Exercise details » For the material below, return exactly the lines starting at the one holding "Starting design, an" and ending at the one holding "Structure prediction before", counting both as part of the range.

Supplied entries »

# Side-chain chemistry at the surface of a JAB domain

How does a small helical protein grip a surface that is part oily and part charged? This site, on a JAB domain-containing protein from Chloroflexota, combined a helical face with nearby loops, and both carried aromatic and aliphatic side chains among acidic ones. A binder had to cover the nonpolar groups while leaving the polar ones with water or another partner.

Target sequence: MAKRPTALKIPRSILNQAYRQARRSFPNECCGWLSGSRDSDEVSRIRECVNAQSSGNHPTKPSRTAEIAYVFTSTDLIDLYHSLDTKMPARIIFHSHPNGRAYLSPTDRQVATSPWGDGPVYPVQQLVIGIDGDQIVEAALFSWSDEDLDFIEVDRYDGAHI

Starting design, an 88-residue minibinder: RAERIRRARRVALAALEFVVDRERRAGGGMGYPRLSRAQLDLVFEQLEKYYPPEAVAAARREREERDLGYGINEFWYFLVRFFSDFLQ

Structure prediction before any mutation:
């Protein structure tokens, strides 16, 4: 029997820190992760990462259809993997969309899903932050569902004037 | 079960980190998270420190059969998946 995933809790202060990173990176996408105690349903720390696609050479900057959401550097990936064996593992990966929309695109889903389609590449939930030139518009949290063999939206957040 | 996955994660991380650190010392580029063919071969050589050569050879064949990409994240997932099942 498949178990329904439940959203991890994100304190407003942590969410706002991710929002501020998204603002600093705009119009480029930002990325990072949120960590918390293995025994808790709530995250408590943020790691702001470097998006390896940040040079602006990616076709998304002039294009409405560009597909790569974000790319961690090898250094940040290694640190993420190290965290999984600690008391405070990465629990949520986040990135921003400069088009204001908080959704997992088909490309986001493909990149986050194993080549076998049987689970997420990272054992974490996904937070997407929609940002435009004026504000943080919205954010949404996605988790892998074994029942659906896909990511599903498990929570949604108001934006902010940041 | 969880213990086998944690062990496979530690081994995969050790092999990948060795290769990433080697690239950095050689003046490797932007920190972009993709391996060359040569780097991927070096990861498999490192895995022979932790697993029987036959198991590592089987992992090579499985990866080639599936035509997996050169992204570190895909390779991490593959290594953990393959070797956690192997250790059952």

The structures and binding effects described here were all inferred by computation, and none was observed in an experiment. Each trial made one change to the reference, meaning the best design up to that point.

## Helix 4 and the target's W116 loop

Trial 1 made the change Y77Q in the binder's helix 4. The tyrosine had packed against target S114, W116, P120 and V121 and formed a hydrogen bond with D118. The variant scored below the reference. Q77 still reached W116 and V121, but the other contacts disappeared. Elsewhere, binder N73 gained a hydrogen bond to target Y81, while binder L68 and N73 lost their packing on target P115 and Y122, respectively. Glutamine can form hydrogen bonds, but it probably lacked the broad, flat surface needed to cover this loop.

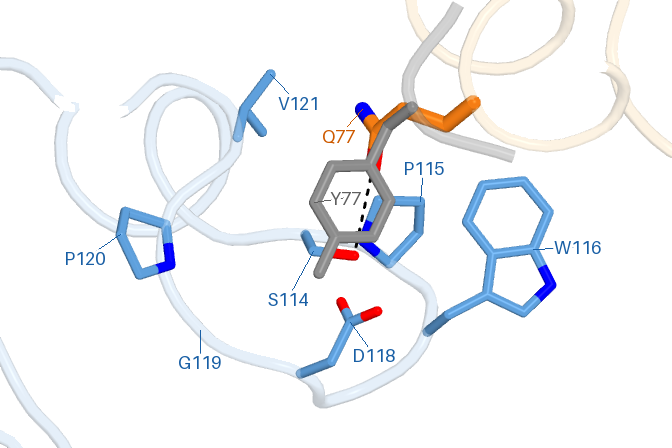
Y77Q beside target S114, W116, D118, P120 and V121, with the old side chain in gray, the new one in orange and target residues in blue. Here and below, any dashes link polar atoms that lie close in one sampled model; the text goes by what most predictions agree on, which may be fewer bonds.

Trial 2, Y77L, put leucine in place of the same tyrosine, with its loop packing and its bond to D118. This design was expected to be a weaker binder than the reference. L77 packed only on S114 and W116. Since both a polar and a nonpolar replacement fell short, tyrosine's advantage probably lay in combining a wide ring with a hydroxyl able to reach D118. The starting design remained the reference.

Task answer »
Starting design, an 88-residue minibinder: RAERIRRARRVALAALEFVVDRERRAGGGMGYPRLSRAQLDLVFEQLEKYYPPEAVAAARREREERDLGYGINEFWYFLVRFFSDFLQ

Structure prediction before any mutation:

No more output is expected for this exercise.